The Birth Dearth Is About Culture, Not Cost

Young adults are having fewer children than ever before, not because they can’t keep food on the table, but because there is no family table.

03/11/22

John Stonestreet

Shane Morris

Babies aren’t popular, right now.  

In fact, on average, Americans have never had fewer children as we did in 2020. Of course, that was also the year the pandemic began, something that historically, like war and recession, tends to empty maternity wards.  

The decline in our nation’s birth rate, however, didn’t begin with COVID-19, and there’s little reason to believe it has turned around in the last year and a half. The current decline goes back a while now, and didn’t reverse when the economy boomed in the second half of the 2010s. In fact, the dwindling U.S. birth rate seems strangely indifferent to what’s happening in the stock market or the headlines. It’s almost as if, no matter our financial or political situation, Americans are simply choosing to have fewer and fewer children year by year. And, it’s not because they can’t afford them. It’s because they don’t want them.  

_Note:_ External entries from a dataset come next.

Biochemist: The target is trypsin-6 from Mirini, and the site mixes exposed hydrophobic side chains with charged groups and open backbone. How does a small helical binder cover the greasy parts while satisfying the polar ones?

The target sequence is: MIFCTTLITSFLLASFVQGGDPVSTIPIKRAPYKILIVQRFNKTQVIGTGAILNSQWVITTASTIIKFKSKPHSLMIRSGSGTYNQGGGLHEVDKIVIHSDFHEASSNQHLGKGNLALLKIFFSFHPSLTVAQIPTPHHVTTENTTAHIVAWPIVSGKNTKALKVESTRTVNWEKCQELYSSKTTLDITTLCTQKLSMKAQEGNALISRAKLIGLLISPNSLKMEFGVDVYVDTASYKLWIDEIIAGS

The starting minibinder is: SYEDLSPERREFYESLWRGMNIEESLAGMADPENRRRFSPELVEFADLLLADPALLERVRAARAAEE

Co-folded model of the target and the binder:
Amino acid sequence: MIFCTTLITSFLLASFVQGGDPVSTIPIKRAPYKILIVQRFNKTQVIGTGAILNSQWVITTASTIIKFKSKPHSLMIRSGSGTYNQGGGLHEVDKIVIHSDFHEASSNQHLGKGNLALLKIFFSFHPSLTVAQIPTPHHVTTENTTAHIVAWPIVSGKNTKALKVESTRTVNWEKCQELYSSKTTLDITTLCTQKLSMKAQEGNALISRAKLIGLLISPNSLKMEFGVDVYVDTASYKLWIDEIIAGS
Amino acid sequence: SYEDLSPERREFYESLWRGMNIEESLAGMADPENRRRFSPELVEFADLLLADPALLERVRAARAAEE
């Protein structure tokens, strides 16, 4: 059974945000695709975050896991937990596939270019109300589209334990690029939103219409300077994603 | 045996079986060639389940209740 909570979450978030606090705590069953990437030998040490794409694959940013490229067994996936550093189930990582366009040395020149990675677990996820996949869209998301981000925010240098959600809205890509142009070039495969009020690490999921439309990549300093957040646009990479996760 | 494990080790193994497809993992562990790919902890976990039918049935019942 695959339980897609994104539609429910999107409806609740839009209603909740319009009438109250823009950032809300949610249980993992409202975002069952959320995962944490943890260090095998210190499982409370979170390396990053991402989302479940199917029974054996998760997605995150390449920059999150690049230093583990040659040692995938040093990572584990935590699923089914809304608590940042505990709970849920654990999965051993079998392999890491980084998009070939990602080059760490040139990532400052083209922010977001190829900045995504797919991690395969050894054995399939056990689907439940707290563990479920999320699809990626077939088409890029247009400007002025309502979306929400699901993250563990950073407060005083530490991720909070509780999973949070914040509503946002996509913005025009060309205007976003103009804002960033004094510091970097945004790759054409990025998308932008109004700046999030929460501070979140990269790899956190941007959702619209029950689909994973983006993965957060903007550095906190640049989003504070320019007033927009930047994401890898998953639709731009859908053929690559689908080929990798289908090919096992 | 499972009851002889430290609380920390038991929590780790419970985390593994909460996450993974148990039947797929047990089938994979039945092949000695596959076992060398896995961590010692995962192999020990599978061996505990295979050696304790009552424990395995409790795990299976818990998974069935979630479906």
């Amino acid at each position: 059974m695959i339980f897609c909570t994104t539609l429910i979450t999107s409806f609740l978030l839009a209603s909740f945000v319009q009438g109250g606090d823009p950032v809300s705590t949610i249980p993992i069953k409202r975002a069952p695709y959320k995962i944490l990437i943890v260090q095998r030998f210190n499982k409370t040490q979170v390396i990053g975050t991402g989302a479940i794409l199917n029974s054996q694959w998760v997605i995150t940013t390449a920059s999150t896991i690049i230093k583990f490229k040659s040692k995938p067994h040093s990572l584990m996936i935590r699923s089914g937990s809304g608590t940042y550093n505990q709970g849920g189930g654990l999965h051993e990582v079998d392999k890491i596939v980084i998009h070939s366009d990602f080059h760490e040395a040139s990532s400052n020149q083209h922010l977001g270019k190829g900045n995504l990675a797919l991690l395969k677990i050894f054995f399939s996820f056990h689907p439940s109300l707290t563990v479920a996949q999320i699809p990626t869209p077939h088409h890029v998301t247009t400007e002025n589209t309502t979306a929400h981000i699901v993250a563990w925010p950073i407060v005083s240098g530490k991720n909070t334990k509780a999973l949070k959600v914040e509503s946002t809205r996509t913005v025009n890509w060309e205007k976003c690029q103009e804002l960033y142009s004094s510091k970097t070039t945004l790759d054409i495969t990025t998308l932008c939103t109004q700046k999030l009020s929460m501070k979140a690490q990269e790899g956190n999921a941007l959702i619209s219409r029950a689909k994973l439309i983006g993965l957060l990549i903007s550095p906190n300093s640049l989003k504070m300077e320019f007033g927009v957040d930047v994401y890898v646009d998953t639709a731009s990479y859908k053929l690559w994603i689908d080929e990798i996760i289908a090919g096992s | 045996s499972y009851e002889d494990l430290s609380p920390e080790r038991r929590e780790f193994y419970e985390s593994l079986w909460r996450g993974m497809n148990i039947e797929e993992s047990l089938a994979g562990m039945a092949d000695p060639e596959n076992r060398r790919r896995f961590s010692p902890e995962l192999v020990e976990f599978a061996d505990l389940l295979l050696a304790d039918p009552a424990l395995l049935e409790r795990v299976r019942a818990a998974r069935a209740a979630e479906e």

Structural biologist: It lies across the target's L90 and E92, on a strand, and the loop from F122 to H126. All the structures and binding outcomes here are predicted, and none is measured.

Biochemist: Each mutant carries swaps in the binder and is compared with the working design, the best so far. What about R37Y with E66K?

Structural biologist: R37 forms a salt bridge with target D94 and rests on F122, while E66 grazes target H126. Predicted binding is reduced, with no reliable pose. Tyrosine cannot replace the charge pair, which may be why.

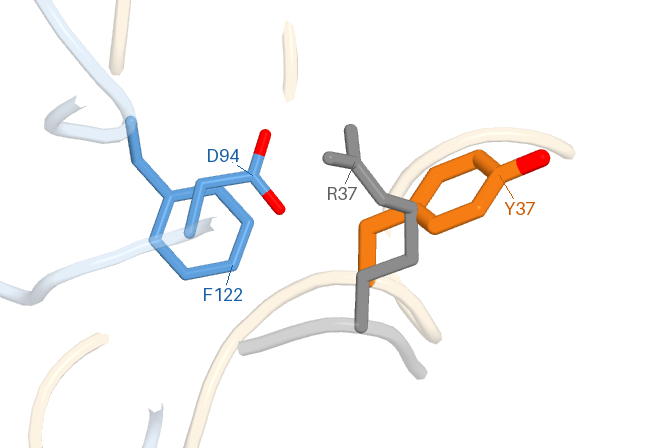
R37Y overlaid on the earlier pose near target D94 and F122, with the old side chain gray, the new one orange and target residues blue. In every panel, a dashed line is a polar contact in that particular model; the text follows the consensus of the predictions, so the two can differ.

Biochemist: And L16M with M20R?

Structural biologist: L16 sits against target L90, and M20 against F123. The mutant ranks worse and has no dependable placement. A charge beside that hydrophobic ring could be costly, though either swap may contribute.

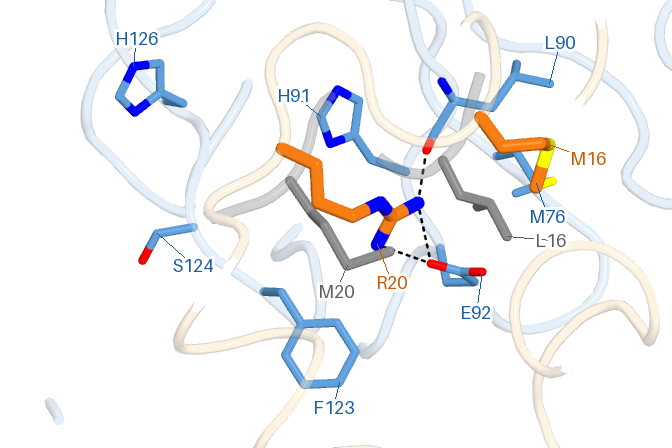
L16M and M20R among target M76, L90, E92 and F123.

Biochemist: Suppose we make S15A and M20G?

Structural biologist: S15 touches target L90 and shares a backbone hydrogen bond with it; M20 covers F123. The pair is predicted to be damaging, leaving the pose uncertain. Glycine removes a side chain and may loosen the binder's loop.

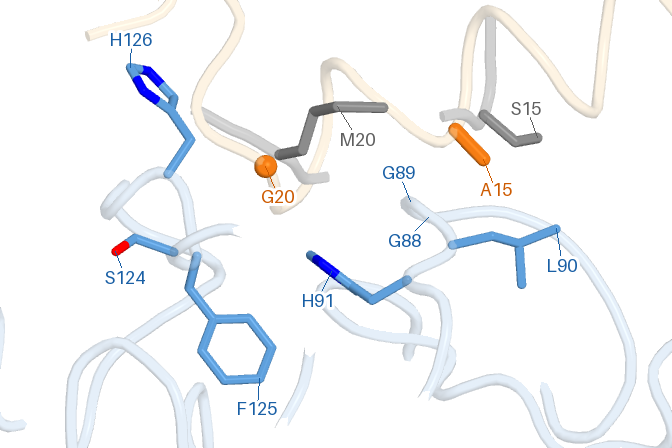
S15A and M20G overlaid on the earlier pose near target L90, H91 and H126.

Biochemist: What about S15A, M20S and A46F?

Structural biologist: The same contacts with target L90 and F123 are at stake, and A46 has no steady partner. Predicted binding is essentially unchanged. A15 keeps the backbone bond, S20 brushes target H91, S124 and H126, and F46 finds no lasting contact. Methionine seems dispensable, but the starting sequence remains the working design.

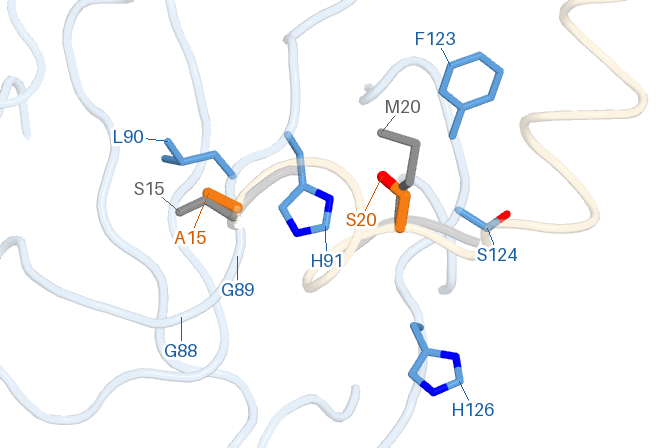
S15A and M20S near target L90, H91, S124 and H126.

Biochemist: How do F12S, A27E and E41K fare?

That’s the conclusion of a new study published in the Journal of Economic Perspectives, which found that economic factors such as rising cost of living or student debt, factors which historically played outsized roles in fertility rates, are not when it comes to declining birth rates today. To isolate what is causing today’s decline, the authors estimated the impact of policy and economic shifts—things such as Medicaid coverage, abortion access, childcare cost, and sex education. “Perhaps the key explanation for the post-2007 sustained decline in US birth rates,” the authors conclude, “is not…some changing policy or cost factor, but rather shifting priorities across cohorts of young adults.” Or as Patrick Brown at the Institute for Family Studies summarized: “It’s not the economy, stupid, but the culture.” 

 In fact, American incomes have reached record highs, and standards of living are better than they were in decades past. Americans, on average, have the resources to bear and raise more children than they are, something like 5.8 million more, according to the Institute for Family Studies’ Lyman Stone 

One factor that did stand out as firmly predicting fertility was marriage rates. Birth rates among married women haven’t changed much since the mid-1990s. What has changed is the percentage of women getting married. That number has fallen by nearly half since 1990. According to Brown, “It doesn’t seem to be the case that women who might have had multiple children are stopping at one, but rather delayed marriage and childbirth are preventing more women from having any children at all.” 

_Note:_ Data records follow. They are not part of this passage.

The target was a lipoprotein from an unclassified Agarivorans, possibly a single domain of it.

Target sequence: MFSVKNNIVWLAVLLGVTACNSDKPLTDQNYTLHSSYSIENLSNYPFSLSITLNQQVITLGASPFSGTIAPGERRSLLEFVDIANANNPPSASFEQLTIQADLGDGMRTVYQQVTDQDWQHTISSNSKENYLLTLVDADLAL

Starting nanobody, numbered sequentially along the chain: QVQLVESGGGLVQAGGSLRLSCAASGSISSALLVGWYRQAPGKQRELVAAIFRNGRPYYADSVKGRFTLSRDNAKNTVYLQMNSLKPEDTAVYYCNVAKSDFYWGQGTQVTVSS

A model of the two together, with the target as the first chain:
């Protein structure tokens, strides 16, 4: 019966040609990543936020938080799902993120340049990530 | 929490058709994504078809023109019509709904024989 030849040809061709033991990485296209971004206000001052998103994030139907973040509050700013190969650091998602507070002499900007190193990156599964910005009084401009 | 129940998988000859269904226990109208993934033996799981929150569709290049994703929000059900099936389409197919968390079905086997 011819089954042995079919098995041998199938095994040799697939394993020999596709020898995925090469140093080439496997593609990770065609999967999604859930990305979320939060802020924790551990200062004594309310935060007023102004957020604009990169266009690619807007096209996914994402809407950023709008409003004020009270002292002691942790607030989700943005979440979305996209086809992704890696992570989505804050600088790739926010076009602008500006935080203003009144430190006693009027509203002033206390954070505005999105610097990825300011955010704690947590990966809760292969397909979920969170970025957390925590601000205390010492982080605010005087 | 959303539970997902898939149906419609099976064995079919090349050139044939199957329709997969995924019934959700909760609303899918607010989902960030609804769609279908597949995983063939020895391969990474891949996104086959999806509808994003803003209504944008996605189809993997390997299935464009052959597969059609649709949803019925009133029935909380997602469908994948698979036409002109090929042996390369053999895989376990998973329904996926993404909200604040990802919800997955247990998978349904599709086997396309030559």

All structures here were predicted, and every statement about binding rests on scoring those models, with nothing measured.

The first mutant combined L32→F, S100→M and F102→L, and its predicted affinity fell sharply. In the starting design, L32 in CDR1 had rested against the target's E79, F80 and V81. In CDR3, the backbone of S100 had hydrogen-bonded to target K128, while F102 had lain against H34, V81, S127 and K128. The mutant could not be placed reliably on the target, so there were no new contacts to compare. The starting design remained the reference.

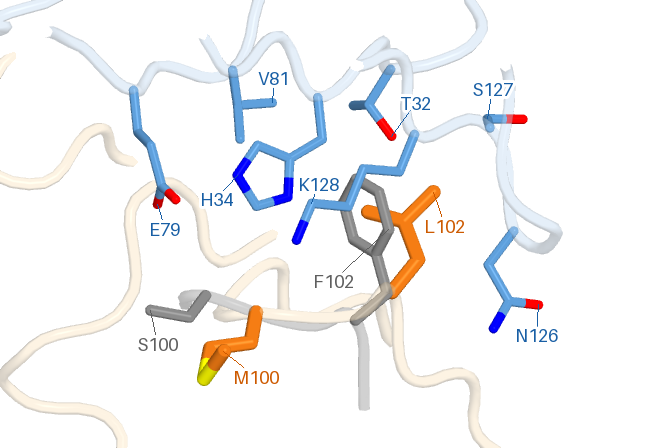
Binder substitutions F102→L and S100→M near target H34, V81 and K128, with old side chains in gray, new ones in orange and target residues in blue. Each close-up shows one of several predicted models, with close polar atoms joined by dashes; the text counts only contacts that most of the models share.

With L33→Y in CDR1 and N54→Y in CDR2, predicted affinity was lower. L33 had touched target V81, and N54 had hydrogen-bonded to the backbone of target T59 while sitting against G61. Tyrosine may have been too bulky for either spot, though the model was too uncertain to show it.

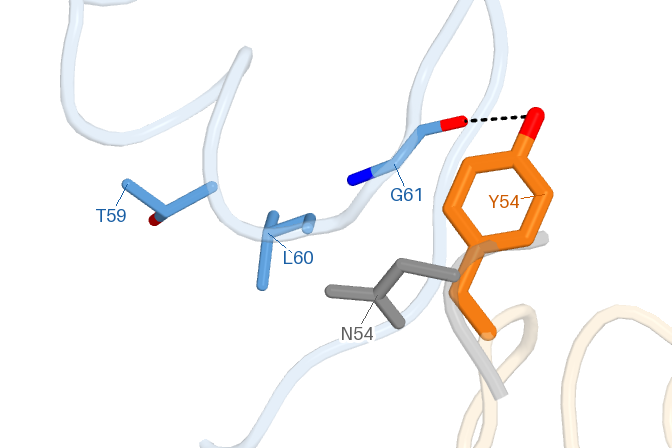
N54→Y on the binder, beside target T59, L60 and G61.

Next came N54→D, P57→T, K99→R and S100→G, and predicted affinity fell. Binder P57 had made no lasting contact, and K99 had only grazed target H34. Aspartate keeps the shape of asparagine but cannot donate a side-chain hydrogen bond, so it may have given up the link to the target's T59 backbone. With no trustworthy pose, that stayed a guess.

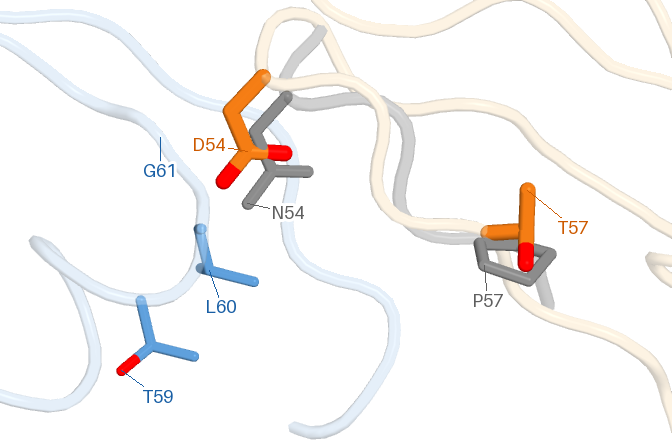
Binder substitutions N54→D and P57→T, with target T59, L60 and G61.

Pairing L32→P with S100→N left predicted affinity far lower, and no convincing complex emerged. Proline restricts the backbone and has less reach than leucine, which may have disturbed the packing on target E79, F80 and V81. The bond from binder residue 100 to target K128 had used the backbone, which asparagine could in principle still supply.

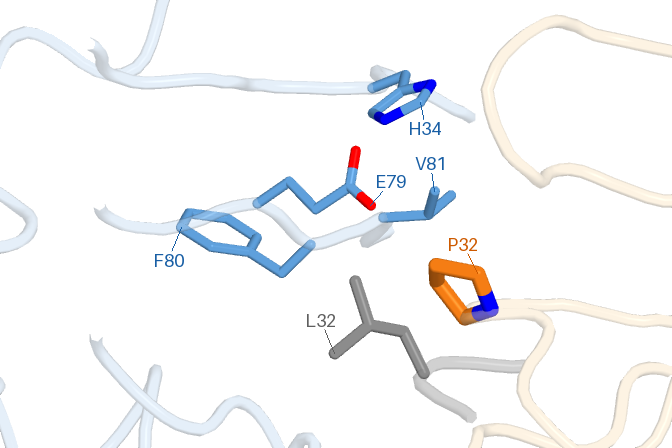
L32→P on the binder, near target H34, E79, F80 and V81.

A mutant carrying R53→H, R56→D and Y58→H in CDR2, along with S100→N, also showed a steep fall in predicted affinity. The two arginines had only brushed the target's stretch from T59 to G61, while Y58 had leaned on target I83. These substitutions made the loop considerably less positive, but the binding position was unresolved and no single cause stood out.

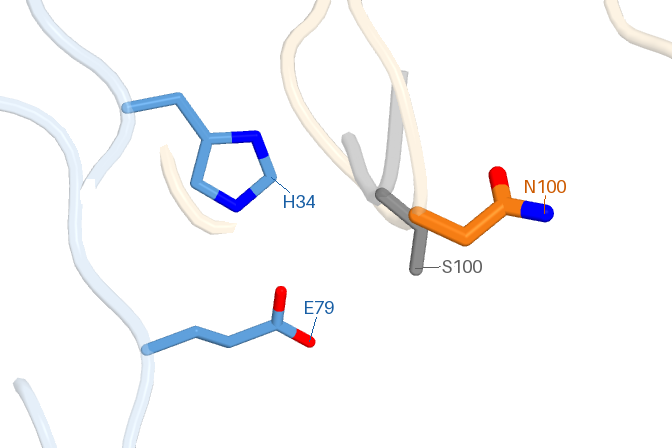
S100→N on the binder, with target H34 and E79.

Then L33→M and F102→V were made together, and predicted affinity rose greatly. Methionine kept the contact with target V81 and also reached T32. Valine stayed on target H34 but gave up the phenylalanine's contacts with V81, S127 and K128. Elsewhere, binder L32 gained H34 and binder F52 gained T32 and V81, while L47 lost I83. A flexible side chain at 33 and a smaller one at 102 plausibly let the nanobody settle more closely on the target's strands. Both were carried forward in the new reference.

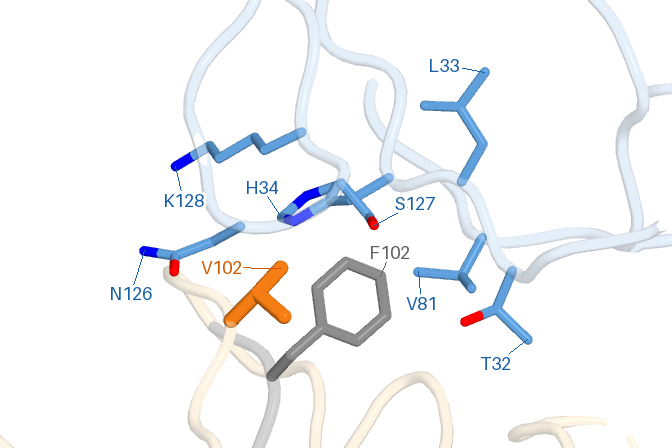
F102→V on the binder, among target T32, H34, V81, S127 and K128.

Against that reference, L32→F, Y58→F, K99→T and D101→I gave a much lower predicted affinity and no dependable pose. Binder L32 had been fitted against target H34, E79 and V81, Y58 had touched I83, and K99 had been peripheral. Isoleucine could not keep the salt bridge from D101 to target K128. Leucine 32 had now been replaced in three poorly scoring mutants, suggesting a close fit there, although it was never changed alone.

The authors of the study cite cultural preferences about adult life as the cause of both falling marriage and fertility. This shouldn’t really surprise us. As a 2018 poll publicized by The New York Times found, the most frequently cited reason for young adults’ decision not to have children was a desire for more leisure time. 

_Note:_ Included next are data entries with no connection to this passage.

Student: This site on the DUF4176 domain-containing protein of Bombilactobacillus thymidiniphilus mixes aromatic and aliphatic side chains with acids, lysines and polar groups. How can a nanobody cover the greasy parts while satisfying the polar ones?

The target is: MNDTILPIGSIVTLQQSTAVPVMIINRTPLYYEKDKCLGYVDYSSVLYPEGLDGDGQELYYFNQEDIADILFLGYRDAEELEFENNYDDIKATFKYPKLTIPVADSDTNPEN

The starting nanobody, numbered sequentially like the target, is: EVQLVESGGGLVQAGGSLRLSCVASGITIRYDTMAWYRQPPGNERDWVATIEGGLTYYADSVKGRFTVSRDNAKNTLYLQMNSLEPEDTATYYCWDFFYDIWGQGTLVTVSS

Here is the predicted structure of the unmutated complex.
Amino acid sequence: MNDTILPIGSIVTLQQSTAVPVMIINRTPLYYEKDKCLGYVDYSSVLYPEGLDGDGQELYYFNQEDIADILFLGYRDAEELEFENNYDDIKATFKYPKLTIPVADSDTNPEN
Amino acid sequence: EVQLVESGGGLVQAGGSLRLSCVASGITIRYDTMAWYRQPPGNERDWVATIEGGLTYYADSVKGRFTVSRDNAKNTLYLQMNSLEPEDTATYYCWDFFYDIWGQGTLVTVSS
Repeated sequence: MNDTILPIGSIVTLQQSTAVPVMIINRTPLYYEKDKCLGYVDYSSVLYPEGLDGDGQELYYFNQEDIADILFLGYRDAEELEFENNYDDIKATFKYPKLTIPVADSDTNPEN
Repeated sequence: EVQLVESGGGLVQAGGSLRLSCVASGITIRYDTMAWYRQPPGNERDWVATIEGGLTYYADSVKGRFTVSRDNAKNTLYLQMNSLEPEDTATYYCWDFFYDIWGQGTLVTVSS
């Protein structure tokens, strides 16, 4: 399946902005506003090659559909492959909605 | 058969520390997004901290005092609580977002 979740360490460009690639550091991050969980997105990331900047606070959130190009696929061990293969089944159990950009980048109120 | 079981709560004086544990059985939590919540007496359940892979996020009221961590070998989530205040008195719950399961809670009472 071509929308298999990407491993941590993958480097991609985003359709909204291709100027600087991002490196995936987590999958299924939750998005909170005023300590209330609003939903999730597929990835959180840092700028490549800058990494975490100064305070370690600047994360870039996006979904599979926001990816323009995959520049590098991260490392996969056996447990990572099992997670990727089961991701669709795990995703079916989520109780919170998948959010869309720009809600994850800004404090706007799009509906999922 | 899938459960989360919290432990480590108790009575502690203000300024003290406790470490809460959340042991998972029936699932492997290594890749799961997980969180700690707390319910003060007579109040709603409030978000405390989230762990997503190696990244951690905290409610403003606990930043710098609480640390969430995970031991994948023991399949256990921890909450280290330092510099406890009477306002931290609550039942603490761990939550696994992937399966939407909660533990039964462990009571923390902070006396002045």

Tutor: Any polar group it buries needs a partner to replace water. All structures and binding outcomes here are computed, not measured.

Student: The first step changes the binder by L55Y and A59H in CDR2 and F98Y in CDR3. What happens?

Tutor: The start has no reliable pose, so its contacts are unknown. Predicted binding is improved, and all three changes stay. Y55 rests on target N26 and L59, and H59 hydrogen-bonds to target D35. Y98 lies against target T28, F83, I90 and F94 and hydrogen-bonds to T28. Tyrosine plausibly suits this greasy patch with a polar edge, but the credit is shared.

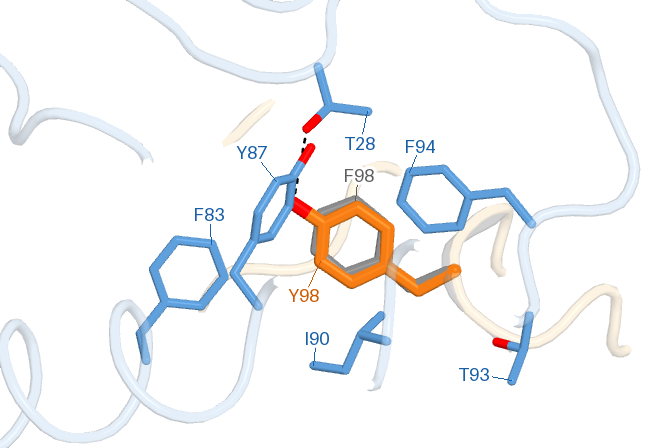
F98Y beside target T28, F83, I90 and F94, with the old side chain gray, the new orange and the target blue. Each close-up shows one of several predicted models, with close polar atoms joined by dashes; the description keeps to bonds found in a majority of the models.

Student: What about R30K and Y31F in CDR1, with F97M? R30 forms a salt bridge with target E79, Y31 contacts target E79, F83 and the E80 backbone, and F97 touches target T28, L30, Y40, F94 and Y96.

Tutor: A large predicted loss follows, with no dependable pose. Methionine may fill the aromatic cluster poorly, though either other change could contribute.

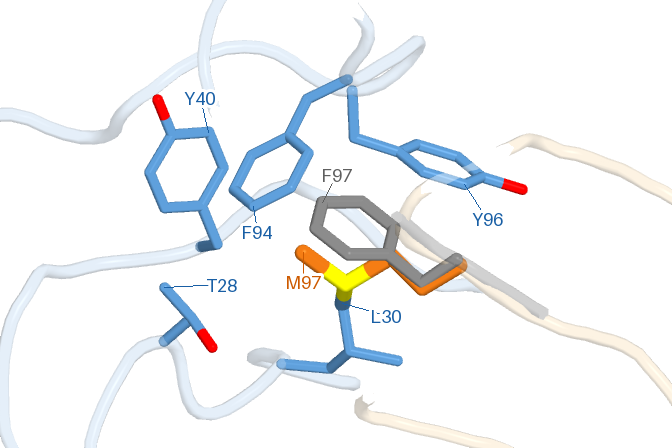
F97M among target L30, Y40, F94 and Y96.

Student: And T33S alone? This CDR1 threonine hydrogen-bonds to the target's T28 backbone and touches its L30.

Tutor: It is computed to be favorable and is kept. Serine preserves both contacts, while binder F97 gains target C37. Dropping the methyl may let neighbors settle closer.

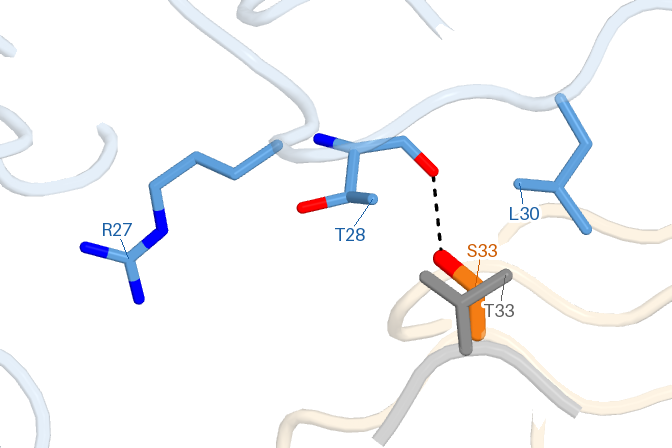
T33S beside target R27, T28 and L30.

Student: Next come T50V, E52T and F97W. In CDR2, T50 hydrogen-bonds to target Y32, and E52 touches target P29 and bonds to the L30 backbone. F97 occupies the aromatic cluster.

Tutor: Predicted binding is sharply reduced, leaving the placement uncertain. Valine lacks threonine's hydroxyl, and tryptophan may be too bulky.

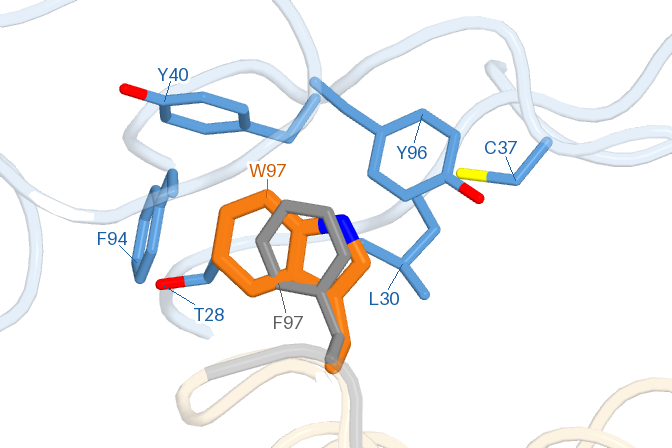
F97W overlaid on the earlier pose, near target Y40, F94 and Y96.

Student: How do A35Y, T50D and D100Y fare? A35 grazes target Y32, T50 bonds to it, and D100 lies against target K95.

Patrick Brown at the Institute for Family Studies is appropriately cautious about what we can learn from this research. For example, it doesn’t mean policies designed to make parenting easier for young couples aren’t important or that we don’t need to address the student debt crisis. What it does mean is that it’s time to rethink the conventional wisdom about why people decide to have children. We are not purely economic creatures. Cultural attitudes, norms, and preferences about what makes for a meaningful life have a far bigger impact on fertility than previously thought. Young adults today are having fewer children than ever before, not because they can’t keep food on the family table, but because for so many there is no family table. 

Christians should have different priorities. Throughout Scripture, God prioritizes marriage and children. In the creation account, in the history of Israel, in the Wisdom literature, and in the New Testament Epistles, family is seen as a blessing, the cradle of faith, the place where culture begins, a center of worship. and the setting for some of the greatest joys human beings can experience.   

That doesn’t mean that single life is any less of a calling, or that every young person should focus all their energy on finding a life partner. Just that it wouldn’t hurt for more churches and Christian families to play matchmaker, helping young adults reimagine what life should be. We ought not imitate a society that, in its zeal to get the most out of life, is forgetting to pass it on.